Lucjan Wisniewski is an unsung hero of one of the last great World War Two battles lost by the Allies – the Warsaw Uprising in 1944.
He fought to liberate his country from Nazi rule, but unlike his Western peers, he was prosecuted for doing so afterwards.
To this day he keeps one of his battalion's most treasured possessions – its ragged, blood-stained banner – rolled up at home.
He will finally hand the banner to a museum on Sunday exactly 60 years after Poles took up arms in an attempt to drive the Nazis from Warsaw and save themselves from another totalitarian regime, Stalinist communism.
World leaders, including German Chancellor Gerhard Schroeder and U.S. Secretary of State Collin Powell, will also pay tribute to the doomed Uprising, long played down by historians and neglected by politicians in Poland and abroad.
"After six decades of waiting and agony, our banner will find its rightful place," said Wisniewski, referring to the Warsaw Uprising Museum to be opened on the August 1 anniversary.
Poland's Western allies placed little pressure on Soviet leader Joseph Stalin to aid the Uprising, which many Poles felt was a meagre reward for their war efforts, in engagements like the Battle of Britain and the fight for Italy's Monte Cassino.
Outgunned, outnumbered and ignored by Soviet forces, who stopped their advance on the outskirts of Warsaw, the Uprising collapsed after 63 days, leaving the city in ruins and more than 160,000 dead.
The remnants of the underground Home Army who survived the Uprising were interrogated, detained and sometimes executed by Moscow-trained communists determined to impose their rule."A museum commemorating the Uprising was unthinkable for years, and this may be the last anniversary many veterans will attend," said Marcin Roszkowski, one of the museum's organisers.
Played Down Catastrophe
The Uprising was mentioned only in passing by communist-era history books and is little known in the West, often leading to confusion with the similarly tragic 1943 Warsaw Ghetto Uprising.
The West has a guilty conscience when it comes to Poland, says British historian Norman Davies in a new book about the Uprising, because it agreed to give Stalin control over its wartime ally in the wake of the Third Reich's defeat.
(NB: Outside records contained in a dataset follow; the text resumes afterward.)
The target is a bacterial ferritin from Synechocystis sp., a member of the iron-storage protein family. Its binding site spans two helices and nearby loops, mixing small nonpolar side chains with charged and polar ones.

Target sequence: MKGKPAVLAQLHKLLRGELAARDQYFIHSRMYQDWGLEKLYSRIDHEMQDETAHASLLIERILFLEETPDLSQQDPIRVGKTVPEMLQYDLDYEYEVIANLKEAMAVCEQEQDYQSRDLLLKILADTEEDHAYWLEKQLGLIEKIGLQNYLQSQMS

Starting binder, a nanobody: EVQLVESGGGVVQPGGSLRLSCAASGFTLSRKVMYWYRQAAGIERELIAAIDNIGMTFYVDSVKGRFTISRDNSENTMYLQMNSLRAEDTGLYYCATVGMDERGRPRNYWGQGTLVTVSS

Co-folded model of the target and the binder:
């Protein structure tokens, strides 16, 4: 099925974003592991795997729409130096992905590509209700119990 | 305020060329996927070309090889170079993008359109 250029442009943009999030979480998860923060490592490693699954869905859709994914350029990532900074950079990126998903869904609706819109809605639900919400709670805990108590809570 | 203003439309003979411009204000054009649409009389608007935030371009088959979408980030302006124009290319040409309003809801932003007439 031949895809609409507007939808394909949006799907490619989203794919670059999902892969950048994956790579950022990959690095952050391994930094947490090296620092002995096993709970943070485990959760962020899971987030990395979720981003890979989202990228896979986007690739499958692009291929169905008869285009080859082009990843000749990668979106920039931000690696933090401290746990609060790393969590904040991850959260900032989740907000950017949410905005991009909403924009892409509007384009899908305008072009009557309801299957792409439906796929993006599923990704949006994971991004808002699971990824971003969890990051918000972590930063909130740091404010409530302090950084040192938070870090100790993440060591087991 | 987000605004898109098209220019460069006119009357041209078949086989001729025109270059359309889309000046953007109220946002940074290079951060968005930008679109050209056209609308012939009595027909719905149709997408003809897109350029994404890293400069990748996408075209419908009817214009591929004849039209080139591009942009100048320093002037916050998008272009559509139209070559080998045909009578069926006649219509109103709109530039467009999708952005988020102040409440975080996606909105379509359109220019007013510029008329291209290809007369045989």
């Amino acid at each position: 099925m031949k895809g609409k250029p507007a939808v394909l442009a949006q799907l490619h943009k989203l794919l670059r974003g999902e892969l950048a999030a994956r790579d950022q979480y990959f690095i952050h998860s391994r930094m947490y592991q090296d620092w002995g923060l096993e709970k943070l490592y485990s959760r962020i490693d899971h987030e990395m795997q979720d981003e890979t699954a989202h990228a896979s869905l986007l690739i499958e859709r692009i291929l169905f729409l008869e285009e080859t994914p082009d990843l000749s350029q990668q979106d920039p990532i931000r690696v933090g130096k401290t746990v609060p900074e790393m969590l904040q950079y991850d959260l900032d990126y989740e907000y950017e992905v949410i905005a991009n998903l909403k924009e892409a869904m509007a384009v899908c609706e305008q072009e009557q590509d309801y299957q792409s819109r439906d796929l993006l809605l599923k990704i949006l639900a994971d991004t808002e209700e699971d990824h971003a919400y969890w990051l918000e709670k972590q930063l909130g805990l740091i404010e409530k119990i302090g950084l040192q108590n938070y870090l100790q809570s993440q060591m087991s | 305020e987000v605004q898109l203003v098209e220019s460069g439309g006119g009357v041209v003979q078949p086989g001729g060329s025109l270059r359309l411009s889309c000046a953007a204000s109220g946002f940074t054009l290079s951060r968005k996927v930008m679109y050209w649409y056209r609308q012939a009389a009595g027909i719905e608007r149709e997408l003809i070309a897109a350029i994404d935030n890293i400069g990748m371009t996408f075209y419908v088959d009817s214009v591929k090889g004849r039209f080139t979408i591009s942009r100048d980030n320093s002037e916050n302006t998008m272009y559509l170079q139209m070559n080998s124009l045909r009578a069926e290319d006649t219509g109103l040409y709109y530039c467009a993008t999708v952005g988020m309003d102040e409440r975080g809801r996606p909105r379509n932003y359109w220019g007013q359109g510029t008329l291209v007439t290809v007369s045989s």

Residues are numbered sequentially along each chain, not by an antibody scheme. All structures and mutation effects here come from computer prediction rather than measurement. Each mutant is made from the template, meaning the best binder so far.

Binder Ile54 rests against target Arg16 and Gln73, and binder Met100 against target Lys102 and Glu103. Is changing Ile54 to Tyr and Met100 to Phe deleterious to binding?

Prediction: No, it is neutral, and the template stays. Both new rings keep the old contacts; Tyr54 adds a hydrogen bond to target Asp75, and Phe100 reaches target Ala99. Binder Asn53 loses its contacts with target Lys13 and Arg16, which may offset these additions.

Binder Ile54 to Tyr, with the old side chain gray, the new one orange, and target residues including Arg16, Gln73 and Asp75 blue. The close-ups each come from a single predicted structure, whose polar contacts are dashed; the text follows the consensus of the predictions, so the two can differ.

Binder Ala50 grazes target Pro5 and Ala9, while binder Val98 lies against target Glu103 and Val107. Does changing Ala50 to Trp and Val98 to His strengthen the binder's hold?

Sixty years on, with Poland safely inside the European Union and the NATO military alliance and communism a fading memory, Poles want their allies to see the Uprising as a symbol of their yearning for freedom and their sacrifice."The communists caused this silence and, on the other side, the British and the Americans had the idea that they won the war," Davies told Reuters "They didn't want to hear about a catastrophe. The complete destruction of an ally's capital."
In the first days of fighting – similar to anti-Nazi uprisings which freed Rome and Paris before the allies arrived – the 40,000-strong Home Army managed to occupy Warsaw city centre and some suburbs, but failed to take valuable positions like the airport.
The Red Army stood idle across the Wisla river, at one point several hundred metres (yards) from heavy fighting, and did not allow Western allies to use its airfields for airlifts – limiting help to often inaccurate airdrops of arms.
Human Shields
Safe for the time being from Soviet soldiers, the Germans regrouped and sent in elite SS troops, bombed the city from the air, pounded it with heavy artillery and used civilians as human shields during incursions into "liberated" territory.
Civilians were routinely executed – 150,000 died, 165,000 were sent to labour camps and a further 350,000 displaced. "At first we were shocked that locals were walking out onto a street where we were exchanging fire, then we realised they were a cover for approaching tanks," recalled Wisniewski, who was 19 when the uprising took place. "We could not shoot our own."
The uprising infuriated Nazi leader Adolf Hitler, who ordered the destruction of the remaining buildings in Warsaw before his troops fled, allowing the Red Army to march in.
Schroeder's attendance on August 1, following his visit to Normandy on the 60th anniversary of D-Day landings last month, gives momentum to the idea that Germans were liberated by their own defeat.
It also marks a rekindling of German-Polish reconciliation, developed throughout the 1990s but cooled in recent years.
Germany was a leading advocate of Poland's EU accession, which took place in May 2004 – 15 years after communism fell.
But ties have been hampered by Warsaw's support for the U.S.-led war on Iraq and controversial demands for recognition by millions of Germans forced to flee from eastern Europe at the end of the war.